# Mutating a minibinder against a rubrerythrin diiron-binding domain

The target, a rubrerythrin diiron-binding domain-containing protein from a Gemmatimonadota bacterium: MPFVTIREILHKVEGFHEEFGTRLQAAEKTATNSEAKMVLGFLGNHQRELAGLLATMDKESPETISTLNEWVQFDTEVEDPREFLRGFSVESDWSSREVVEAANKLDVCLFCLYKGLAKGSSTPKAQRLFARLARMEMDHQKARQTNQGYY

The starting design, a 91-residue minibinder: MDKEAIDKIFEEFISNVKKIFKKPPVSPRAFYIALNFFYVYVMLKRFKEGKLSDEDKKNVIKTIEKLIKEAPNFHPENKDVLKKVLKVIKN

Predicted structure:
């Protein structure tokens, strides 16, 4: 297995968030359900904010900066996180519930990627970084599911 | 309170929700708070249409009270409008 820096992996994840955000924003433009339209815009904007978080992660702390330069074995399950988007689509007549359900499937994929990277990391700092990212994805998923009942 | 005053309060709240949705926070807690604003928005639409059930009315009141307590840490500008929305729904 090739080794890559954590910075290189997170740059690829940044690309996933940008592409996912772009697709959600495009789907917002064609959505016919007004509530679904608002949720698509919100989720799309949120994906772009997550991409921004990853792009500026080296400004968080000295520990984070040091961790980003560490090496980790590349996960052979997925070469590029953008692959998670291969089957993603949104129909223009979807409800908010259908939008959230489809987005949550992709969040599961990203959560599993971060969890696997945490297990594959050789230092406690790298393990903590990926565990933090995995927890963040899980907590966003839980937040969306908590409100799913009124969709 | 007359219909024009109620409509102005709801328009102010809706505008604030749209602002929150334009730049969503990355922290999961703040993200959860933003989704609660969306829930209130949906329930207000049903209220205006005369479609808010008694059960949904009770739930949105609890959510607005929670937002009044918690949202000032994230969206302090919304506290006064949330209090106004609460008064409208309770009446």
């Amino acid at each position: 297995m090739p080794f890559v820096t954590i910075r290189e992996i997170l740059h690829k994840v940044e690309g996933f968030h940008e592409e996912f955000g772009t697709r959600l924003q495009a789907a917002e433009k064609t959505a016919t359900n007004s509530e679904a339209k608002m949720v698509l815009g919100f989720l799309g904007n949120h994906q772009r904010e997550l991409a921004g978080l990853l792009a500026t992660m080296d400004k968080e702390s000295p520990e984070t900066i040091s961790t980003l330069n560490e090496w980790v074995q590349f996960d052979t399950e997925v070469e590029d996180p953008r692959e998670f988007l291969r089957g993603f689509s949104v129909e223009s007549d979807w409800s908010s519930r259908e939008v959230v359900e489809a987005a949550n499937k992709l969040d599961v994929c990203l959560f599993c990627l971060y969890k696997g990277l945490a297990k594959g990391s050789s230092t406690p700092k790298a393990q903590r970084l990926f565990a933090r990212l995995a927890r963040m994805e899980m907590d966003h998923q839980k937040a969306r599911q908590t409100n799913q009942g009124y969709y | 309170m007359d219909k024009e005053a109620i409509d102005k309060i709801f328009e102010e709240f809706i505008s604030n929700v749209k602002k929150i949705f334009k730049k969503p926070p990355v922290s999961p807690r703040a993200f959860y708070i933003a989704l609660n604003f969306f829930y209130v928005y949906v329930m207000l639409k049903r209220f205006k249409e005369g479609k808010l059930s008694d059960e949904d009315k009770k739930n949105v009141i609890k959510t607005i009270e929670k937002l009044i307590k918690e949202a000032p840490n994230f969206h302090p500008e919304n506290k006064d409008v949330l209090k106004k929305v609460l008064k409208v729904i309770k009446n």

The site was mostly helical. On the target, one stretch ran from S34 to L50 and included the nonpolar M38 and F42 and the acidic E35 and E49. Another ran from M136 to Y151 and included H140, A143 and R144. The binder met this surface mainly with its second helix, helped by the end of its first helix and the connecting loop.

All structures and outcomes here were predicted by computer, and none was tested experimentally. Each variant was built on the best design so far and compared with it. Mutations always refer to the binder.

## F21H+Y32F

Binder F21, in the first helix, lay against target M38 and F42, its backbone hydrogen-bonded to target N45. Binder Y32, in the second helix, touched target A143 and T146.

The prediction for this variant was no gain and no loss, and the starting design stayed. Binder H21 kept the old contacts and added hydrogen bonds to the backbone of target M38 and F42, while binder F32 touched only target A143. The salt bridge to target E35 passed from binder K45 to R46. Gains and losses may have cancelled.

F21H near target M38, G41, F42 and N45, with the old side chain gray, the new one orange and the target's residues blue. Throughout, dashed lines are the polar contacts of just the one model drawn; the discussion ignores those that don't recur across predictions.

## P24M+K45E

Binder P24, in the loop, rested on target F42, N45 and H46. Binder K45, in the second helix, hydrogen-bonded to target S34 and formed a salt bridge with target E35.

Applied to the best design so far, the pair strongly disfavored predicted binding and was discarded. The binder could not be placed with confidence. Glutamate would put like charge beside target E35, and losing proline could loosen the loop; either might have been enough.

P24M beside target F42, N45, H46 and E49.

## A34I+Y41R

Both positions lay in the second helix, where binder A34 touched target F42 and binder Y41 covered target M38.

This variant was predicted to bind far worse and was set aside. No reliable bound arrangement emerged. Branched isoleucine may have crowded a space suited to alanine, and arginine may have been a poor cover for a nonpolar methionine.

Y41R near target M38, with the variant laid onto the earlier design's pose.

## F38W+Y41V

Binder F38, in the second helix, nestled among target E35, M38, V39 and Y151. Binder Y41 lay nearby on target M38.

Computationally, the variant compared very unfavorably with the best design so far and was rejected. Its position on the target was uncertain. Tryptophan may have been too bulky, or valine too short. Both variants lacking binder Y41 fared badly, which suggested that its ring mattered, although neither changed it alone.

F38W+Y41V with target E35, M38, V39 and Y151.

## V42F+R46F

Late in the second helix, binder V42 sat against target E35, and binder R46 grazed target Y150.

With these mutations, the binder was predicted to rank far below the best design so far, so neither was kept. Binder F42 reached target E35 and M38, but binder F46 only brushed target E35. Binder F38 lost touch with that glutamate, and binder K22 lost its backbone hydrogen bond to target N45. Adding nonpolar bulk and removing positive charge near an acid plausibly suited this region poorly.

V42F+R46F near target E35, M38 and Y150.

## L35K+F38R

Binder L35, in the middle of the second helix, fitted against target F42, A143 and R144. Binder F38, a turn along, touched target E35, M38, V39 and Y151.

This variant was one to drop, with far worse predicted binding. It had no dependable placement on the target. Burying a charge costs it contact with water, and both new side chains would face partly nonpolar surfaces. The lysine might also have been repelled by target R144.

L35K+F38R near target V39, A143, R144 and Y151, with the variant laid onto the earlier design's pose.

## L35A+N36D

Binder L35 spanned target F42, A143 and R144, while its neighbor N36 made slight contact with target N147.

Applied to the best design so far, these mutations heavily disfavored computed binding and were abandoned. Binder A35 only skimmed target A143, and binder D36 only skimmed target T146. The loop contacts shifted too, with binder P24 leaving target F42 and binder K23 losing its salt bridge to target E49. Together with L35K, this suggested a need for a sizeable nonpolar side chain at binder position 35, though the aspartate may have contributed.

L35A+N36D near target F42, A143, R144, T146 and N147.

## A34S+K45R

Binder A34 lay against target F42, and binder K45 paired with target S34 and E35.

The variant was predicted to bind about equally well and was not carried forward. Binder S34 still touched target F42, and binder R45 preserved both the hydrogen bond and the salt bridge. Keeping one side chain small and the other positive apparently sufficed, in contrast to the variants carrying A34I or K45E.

- - -

◆ Exercise: In the entries above, which lines hold the string "while"? Report all of them.

◆ Exercise result:
The prediction for this variant was no gain and no loss, and the starting design stayed. Binder H21 kept the old contacts and added hydrogen bonds to the backbone of target M38 and F42, while binder F32 touched only target A143. The salt bridge to target E35 passed from binder K45 to R46. Gains and losses may have cancelled.
Binder L35 spanned target F42, A143 and R144, while its neighbor N36 made slight contact with target N147.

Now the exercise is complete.